Voit’s home run stretched the lead to 8-4 and, because he was already warmed up and there’s an off-day Friday, Chapman pitched the ninth inning anyway. He allowed a soft leadoff single to center before getting the final three outs. Since I know you’re wondering, Chapman averaged 96.2 mph and topped out at 97.4 mph with his fastball.
Four strikeouts and a ground out for Aaron Judge. He’s sporting a 41.9% strikeout rate in the early going. Remember when the no-stride swing was going to help him cut down on strikeouts without sacrificing power? Good times. Spring Training is full of lies, folks. Believe nothing. First hitless game of the year for Judge. He reached base multiple times in five of the first six games.
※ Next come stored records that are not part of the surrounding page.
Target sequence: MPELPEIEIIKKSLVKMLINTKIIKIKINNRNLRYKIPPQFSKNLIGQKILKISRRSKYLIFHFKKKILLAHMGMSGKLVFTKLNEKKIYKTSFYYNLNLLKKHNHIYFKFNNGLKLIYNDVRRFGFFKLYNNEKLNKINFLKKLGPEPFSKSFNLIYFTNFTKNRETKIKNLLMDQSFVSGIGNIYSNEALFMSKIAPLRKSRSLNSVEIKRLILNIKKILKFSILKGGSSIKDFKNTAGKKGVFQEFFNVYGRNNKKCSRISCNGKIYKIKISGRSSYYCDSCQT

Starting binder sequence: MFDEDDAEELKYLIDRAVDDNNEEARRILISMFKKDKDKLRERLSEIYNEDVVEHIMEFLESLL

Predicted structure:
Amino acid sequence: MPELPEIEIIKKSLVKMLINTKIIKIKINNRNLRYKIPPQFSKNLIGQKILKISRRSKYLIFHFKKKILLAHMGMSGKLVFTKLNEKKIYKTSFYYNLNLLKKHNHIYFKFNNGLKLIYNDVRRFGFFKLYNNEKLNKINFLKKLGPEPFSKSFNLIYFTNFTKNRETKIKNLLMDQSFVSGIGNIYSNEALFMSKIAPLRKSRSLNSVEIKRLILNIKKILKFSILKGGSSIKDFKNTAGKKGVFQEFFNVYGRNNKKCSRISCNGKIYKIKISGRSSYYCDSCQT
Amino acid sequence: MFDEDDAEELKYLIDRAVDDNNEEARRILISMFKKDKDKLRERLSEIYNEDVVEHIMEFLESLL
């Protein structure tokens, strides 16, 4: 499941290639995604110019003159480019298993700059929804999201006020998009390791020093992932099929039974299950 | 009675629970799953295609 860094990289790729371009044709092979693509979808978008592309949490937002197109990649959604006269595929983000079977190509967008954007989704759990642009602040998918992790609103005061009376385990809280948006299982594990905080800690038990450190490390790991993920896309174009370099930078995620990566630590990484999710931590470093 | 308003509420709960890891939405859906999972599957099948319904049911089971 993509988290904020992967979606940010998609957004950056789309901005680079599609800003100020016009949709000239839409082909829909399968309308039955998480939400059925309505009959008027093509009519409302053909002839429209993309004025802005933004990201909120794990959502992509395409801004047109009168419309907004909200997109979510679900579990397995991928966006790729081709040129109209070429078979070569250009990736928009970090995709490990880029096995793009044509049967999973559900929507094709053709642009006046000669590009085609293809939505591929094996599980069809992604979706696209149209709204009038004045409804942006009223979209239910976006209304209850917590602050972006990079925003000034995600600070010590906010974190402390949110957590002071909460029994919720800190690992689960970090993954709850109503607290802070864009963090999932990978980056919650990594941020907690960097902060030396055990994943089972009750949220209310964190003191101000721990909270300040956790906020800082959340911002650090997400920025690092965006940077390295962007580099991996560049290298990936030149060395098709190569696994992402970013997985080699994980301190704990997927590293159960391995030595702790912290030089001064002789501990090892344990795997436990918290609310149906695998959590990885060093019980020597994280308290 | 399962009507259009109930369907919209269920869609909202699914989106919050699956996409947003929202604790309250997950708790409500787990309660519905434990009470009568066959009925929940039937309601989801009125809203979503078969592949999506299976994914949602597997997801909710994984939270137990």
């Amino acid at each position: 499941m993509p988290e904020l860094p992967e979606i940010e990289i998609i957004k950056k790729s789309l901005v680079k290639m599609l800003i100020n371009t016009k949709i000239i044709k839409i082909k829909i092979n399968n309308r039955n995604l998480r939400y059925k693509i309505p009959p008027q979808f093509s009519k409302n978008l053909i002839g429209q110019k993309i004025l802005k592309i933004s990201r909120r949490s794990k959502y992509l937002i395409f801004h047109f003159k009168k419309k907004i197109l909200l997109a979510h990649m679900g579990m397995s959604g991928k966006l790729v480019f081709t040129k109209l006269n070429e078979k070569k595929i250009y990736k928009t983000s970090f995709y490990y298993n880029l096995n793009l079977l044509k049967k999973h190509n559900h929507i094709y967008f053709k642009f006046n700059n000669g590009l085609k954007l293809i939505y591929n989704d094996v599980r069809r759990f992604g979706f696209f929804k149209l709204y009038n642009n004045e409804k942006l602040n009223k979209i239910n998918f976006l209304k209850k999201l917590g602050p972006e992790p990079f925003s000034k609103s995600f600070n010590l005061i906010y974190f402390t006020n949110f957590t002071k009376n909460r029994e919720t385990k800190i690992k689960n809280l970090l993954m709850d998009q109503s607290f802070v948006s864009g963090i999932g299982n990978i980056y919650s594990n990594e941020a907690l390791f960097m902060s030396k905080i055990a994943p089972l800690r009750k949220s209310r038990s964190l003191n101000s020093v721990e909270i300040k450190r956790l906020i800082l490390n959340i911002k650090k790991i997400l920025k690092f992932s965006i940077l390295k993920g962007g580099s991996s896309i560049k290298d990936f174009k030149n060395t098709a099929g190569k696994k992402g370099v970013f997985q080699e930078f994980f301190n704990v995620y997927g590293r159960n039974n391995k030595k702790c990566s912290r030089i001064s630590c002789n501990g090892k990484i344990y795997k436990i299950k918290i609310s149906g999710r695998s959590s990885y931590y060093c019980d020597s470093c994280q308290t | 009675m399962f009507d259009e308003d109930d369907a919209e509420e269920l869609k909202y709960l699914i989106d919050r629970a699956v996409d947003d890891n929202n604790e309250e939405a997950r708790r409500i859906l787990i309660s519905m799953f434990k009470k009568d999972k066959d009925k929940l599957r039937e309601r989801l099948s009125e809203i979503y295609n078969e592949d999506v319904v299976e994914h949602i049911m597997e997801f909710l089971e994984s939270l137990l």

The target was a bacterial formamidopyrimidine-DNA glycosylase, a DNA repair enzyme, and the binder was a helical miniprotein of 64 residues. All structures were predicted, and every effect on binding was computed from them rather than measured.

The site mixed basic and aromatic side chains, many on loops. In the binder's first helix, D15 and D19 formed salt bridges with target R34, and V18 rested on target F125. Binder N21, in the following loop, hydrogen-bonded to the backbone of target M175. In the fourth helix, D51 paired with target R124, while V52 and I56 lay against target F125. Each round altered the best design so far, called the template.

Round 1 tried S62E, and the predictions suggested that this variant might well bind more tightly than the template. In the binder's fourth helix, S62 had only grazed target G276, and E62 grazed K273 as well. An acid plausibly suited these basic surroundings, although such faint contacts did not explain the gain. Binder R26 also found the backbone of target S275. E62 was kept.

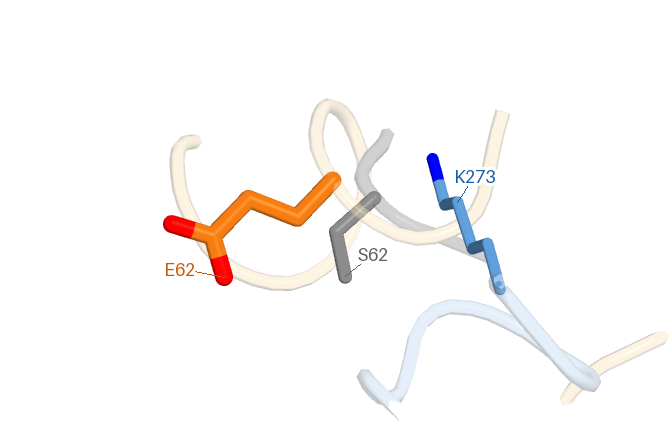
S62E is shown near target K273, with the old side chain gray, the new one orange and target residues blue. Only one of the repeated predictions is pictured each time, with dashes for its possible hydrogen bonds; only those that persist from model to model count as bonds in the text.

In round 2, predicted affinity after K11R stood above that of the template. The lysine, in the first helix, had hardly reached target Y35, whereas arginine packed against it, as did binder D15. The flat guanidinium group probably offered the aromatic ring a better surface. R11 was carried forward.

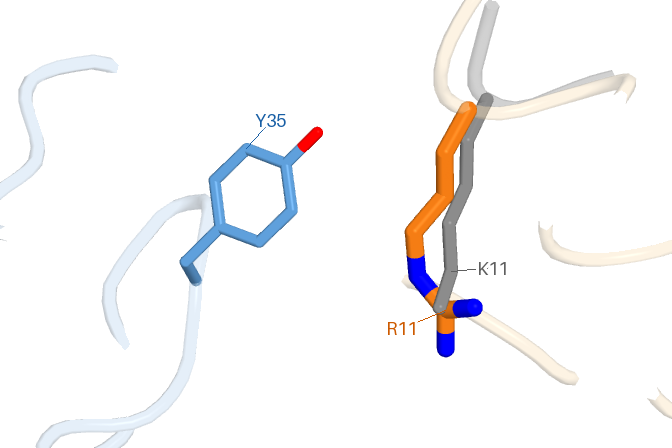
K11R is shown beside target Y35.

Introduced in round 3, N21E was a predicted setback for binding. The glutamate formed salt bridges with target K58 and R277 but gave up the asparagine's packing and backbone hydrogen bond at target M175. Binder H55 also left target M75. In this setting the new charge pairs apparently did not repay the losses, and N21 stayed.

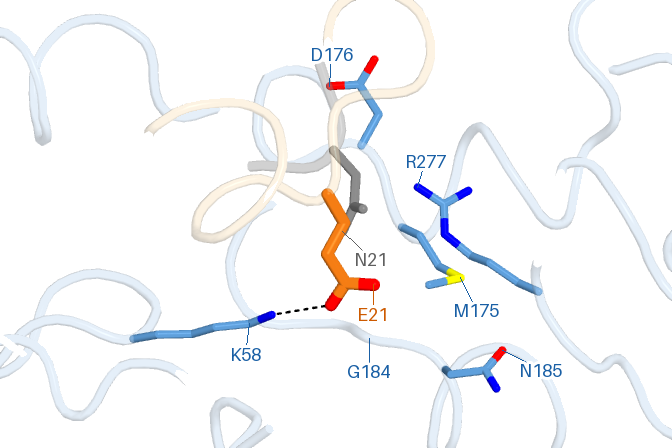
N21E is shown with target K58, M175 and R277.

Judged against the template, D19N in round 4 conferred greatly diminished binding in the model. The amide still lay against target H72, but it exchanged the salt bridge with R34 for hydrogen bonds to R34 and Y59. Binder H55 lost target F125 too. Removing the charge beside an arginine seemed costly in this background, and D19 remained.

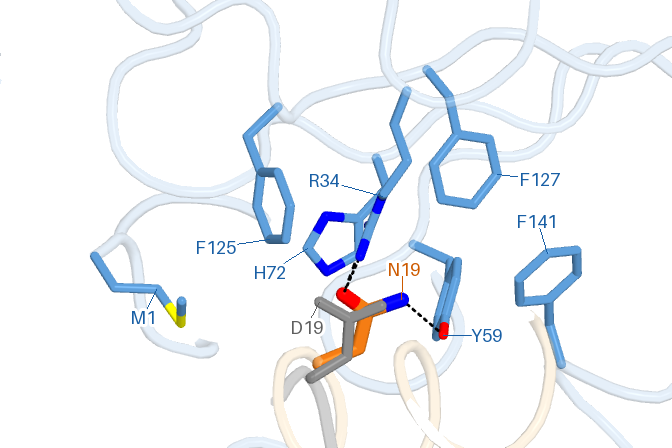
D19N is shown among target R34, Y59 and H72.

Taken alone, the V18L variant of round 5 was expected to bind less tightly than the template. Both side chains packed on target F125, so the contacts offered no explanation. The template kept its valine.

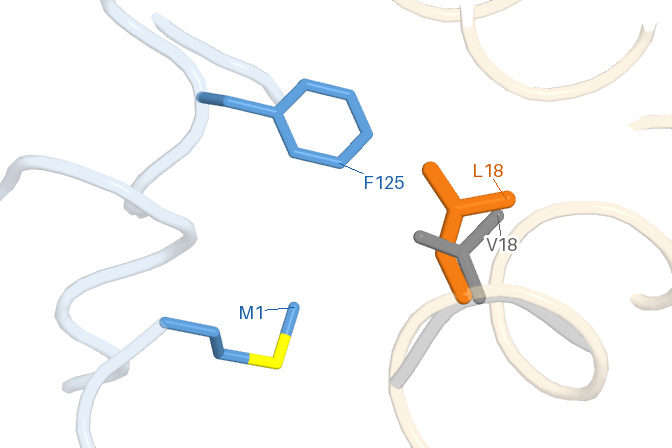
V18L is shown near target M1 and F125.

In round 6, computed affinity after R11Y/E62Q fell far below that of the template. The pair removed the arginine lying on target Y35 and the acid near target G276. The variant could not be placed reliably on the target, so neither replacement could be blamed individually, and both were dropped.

Every starter had at least one hit except Judge. Gleyber had four hits (single, double, two homers) and Gardner reached base three times (two singles, walk). Greg Bird (single, two walks) reached base three times as well. Twelve hits is a new season-high. Seven strikeouts is a new season-low. The Yankees went 2-for-7 with runners in scoring position and the two hits drove in six total runs. Long live dingers.
Box Score, WPA Graph & Standings
For the box score and video highlights, head over to MLB.com. ESPN has the updated standings and we have a Bullpen Workload page. Here is the win probability graph:
This was the O’s home opener, so Friday is the “off-day after Opening Day in case Opening Day get rained out” off-day. Good timing too. It’s supposed to rain pretty much all day Friday. The Yankees and Orioles will be back at it Saturday night with a 7pm ET game (groan). J.A. Happ and Dylan Bundy are the scheduled starting pitchers.